9. Opportunities to do just fun random stuff. There are regularly plays on campus. And concerts. And art shows. And they offer continuing-education classes.

Now, granted: city dwellers will go "huh? How's that stuff so special?" But when you live in a small area - a small rural area - if there's not a university, you don't have the same options. If it weren't for my college, I'd probably have to drive an hour and a half to the nearest big city to hear live classical music. I probably wouldn't have the opportunity to learn German in the evenings, or ceramics, or aqua kickboxing. (Someday. Someday I will take that aqua kickboxing class. It doesn't work with my schedule now but I so want to take it).

There are also campus clubs: a chemistry club and a ceramics club and an outings club (outings-trips. Not the other kind of outings that have become fashionable these days). And faculty have the opportunity to contribute and take part in the various clubs as their interest dictates. (Again: city-dwellers also have these options. But in the town where I live, the university-offered options are IT. There is nothing comparable offered through the town).
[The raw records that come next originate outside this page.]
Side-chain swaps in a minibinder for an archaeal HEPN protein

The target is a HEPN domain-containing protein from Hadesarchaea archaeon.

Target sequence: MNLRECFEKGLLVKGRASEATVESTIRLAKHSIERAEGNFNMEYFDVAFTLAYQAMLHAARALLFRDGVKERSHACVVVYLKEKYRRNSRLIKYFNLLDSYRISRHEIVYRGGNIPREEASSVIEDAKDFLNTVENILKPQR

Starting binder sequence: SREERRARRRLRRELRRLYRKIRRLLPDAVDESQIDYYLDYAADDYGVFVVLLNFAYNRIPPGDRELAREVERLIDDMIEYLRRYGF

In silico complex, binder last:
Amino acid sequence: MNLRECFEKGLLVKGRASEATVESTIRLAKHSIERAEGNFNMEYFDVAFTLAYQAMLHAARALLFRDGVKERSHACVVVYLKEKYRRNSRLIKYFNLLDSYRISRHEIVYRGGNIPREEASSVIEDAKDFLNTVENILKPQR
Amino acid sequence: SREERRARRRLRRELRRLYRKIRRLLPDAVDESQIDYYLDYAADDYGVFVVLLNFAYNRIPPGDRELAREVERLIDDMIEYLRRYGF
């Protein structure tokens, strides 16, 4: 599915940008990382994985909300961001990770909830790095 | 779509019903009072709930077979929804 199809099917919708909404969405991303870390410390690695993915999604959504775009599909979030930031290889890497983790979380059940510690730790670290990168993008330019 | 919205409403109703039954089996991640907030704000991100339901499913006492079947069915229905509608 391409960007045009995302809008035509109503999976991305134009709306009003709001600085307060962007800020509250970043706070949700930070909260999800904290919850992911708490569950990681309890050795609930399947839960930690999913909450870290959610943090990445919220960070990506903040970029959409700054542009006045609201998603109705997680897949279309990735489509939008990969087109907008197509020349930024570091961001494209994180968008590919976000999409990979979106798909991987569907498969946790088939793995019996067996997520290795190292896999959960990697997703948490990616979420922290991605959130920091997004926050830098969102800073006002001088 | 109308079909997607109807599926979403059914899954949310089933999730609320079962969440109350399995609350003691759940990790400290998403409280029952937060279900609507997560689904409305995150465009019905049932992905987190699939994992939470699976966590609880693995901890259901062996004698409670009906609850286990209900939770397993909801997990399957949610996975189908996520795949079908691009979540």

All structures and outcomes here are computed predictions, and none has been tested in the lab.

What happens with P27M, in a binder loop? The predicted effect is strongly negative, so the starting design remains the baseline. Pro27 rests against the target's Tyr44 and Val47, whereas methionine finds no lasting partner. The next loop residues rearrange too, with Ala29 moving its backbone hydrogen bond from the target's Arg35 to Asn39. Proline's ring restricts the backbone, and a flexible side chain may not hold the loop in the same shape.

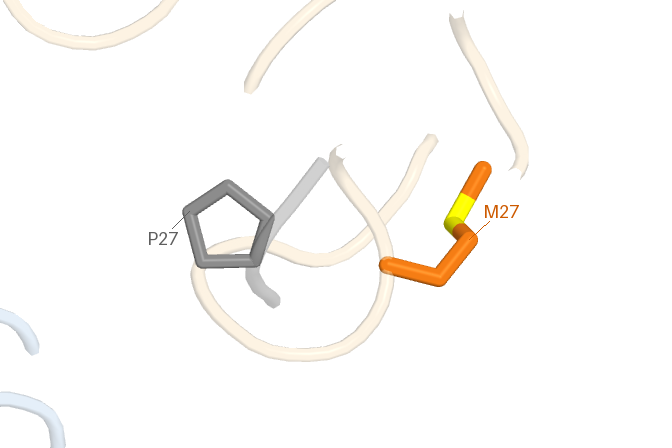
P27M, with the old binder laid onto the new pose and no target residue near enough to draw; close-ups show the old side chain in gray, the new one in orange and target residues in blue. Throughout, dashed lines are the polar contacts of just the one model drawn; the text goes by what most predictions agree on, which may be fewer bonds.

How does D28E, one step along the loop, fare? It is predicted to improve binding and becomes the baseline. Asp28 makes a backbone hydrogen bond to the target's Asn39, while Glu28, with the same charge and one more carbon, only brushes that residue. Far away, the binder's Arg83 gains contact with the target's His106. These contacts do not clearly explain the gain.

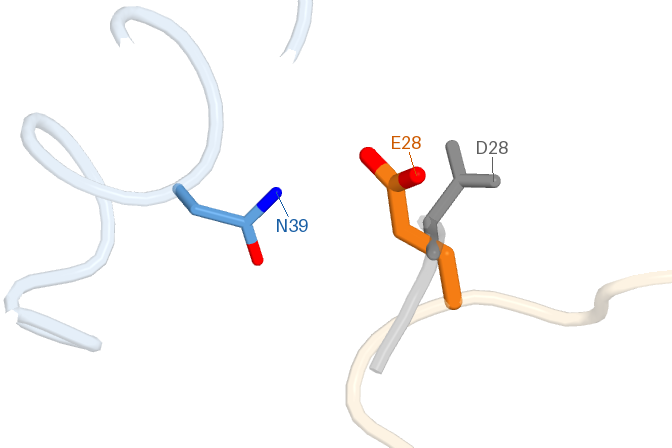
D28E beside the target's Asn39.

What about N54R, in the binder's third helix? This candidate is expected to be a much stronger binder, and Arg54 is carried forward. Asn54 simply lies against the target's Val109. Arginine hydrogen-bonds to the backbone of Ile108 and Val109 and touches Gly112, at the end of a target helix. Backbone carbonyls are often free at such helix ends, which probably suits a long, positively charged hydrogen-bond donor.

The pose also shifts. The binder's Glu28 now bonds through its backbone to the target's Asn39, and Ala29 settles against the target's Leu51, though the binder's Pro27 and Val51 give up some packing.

10. Flexibility of schedules. It's not a 9 to 5 thing. It's an 8 to 3 thing, or some days an 8 to 7 thing but with a couple hours off in the middle of the day, or a noon to six thing...and if you're done with your teaching and office hours and you don't have any research that's holding you in your office, you can take off in the middle of the afternoon and no one says "boo." As long as you get your work done, your hours are your own.

And you know? I know far too many people who work - or worked in the past - as receptionists and stuff, and they were basically told, "You need to sit here from 8:30 am until noon, and then from 12:30 until 4:30. And if it's a slack time, you will just sit here - if you are reading a book or knitting or doing your nails, it will look too unprofessional if someone walks in." And you know? That would very rapidly drive me insane - sitting at a desk 8 hours a day, with nothing to relieve the slack times other than perhaps a bit of computer solitaire. (At least one person I knew - her company blocked most internet sites so even surfing was forbidden).
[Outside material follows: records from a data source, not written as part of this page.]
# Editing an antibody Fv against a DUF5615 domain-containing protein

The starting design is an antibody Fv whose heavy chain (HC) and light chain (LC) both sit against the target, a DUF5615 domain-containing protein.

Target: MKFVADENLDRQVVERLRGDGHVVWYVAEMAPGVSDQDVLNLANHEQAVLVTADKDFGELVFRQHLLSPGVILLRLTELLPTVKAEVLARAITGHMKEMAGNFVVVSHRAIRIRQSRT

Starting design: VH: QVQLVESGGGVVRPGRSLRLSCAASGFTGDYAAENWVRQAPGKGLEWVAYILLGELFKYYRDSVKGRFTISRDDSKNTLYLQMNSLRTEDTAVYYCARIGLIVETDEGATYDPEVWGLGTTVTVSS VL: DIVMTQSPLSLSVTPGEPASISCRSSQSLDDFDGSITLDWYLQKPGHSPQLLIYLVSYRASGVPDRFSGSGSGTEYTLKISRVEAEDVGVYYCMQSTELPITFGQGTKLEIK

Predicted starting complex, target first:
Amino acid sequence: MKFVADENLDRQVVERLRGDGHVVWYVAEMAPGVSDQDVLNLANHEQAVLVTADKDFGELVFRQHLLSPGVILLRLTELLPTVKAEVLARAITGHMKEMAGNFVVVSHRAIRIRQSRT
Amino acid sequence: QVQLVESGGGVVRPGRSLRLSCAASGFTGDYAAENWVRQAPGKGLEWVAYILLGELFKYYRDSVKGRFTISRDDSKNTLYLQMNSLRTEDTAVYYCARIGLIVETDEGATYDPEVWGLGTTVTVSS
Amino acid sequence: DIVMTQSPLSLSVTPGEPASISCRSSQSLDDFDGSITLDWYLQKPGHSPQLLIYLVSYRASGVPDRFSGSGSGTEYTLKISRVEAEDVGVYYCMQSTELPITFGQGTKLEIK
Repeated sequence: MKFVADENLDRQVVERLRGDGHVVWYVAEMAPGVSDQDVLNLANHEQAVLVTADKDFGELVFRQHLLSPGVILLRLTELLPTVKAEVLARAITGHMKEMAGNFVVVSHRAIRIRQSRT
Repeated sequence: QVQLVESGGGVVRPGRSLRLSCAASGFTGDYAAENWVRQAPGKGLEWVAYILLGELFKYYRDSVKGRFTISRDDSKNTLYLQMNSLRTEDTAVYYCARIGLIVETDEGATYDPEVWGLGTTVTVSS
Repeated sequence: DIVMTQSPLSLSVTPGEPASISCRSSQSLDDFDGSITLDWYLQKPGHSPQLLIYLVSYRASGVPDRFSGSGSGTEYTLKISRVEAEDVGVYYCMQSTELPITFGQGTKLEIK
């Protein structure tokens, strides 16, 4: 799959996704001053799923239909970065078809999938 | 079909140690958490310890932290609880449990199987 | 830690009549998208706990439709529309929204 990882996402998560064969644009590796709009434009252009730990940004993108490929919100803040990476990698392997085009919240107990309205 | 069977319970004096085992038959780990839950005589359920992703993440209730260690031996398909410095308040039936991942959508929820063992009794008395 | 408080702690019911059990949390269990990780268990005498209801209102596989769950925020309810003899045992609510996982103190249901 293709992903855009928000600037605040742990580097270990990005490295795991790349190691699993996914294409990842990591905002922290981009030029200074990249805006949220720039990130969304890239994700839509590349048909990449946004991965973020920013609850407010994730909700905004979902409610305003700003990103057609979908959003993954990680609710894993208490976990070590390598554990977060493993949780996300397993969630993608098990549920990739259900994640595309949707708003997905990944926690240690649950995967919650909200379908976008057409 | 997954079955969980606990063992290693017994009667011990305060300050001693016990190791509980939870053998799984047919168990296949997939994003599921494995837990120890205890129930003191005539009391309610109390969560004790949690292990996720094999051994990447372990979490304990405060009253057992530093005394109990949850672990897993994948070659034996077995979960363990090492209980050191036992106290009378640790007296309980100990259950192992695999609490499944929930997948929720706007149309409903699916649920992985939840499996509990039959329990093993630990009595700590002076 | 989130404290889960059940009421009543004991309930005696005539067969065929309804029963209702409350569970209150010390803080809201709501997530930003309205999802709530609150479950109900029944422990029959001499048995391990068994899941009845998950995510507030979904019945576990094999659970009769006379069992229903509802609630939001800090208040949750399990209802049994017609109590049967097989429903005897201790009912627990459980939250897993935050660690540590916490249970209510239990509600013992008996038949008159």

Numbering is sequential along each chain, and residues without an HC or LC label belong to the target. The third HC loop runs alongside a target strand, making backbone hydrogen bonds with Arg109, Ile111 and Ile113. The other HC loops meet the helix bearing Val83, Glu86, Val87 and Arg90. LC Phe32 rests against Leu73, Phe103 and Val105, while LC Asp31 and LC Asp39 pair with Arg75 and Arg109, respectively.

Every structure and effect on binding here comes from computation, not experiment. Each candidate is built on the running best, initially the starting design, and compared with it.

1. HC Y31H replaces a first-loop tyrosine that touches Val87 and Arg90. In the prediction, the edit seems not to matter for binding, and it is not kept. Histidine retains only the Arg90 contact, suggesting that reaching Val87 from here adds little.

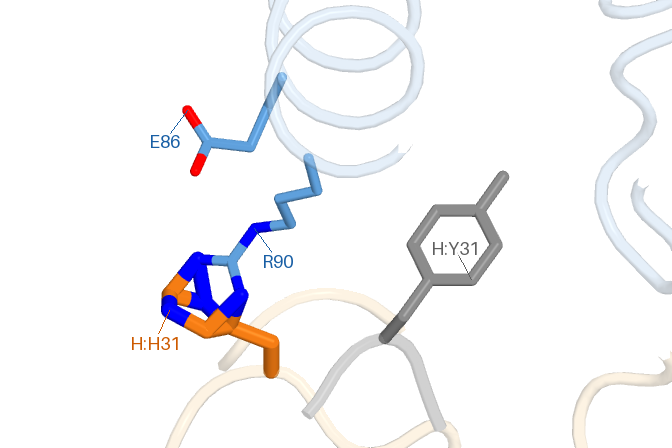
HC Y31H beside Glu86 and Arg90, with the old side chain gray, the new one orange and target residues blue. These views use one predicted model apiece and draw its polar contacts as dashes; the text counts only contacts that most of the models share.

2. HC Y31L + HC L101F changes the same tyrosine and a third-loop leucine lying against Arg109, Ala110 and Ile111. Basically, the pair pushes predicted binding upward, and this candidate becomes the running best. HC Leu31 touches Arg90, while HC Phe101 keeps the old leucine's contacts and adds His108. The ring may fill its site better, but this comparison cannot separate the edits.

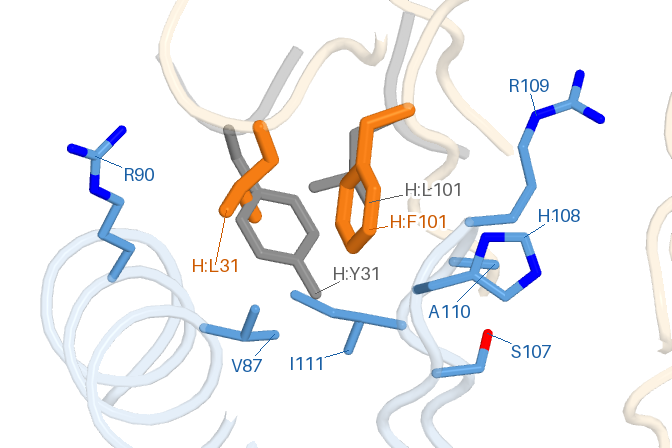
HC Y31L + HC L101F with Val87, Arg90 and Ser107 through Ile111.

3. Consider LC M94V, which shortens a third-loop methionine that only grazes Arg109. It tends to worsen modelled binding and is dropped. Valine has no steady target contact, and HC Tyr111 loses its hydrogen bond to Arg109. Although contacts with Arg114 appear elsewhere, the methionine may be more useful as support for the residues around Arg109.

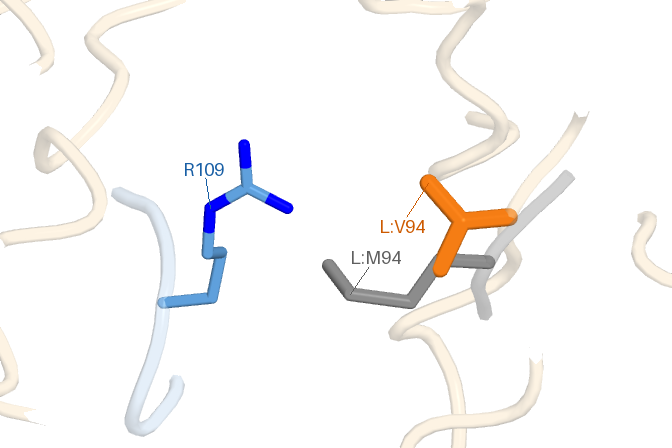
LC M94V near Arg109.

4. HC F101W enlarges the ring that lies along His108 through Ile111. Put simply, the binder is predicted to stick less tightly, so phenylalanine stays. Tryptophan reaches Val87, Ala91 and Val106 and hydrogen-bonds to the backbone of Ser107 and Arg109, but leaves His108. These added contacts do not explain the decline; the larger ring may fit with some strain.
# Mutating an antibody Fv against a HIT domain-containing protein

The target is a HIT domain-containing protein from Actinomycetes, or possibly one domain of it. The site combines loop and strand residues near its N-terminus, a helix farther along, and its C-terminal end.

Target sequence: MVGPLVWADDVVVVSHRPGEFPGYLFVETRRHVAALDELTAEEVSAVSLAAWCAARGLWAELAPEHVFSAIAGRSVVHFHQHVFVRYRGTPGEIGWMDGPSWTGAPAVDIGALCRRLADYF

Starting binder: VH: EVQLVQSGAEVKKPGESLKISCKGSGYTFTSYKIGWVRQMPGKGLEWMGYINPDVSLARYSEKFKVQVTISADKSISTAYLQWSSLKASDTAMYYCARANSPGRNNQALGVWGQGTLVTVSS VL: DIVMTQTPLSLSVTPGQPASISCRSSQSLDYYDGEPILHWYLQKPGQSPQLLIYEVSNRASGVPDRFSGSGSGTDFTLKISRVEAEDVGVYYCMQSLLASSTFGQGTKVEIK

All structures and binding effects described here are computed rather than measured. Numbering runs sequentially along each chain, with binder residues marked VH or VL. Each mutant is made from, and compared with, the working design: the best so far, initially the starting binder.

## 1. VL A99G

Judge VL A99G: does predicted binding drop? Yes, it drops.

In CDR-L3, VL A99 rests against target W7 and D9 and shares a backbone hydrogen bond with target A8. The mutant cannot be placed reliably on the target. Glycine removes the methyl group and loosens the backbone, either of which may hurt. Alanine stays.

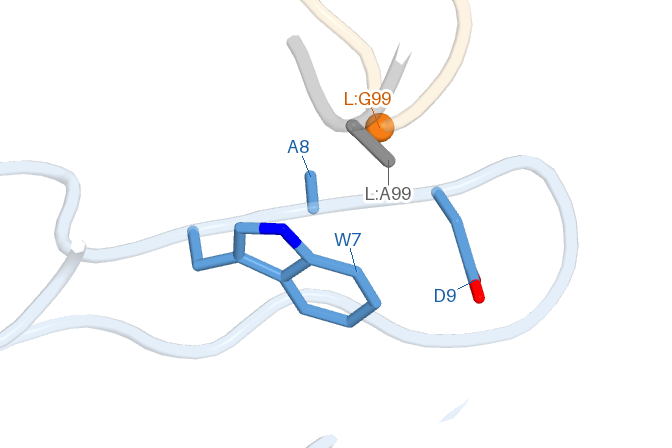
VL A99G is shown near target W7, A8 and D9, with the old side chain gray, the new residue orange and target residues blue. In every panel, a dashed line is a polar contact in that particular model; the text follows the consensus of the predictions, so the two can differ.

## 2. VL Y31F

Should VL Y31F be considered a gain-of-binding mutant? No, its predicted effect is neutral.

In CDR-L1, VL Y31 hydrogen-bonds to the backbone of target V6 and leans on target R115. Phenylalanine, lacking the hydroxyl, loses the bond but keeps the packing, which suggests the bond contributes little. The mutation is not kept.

And yeah, I work weekends quite often - or at least Saturdays - but that's my choice. I do more than "minimum" or more than "just competent" because I care about what I do and I enjoy doing as gooda job at it as I can. And frankly, some days, it's such fun to sit down at my desk to try to interpret data results, or to try and figure out a new and different lab exercise to do with my class, that it doesn't seem like work at all.

2 comments:

Shannon C. said...

Thanks Ricki! I needed to hear BOTH sides of the story. As a prat-time prof. I have some limited idea of how it is, but I also know we don't get the full assault of the good and bad like the full-timers do. It is a whole different world.

I will let you know what I decide, when I decide.

Shannon C. said...

That should read part-time...not prat-time! Yikes!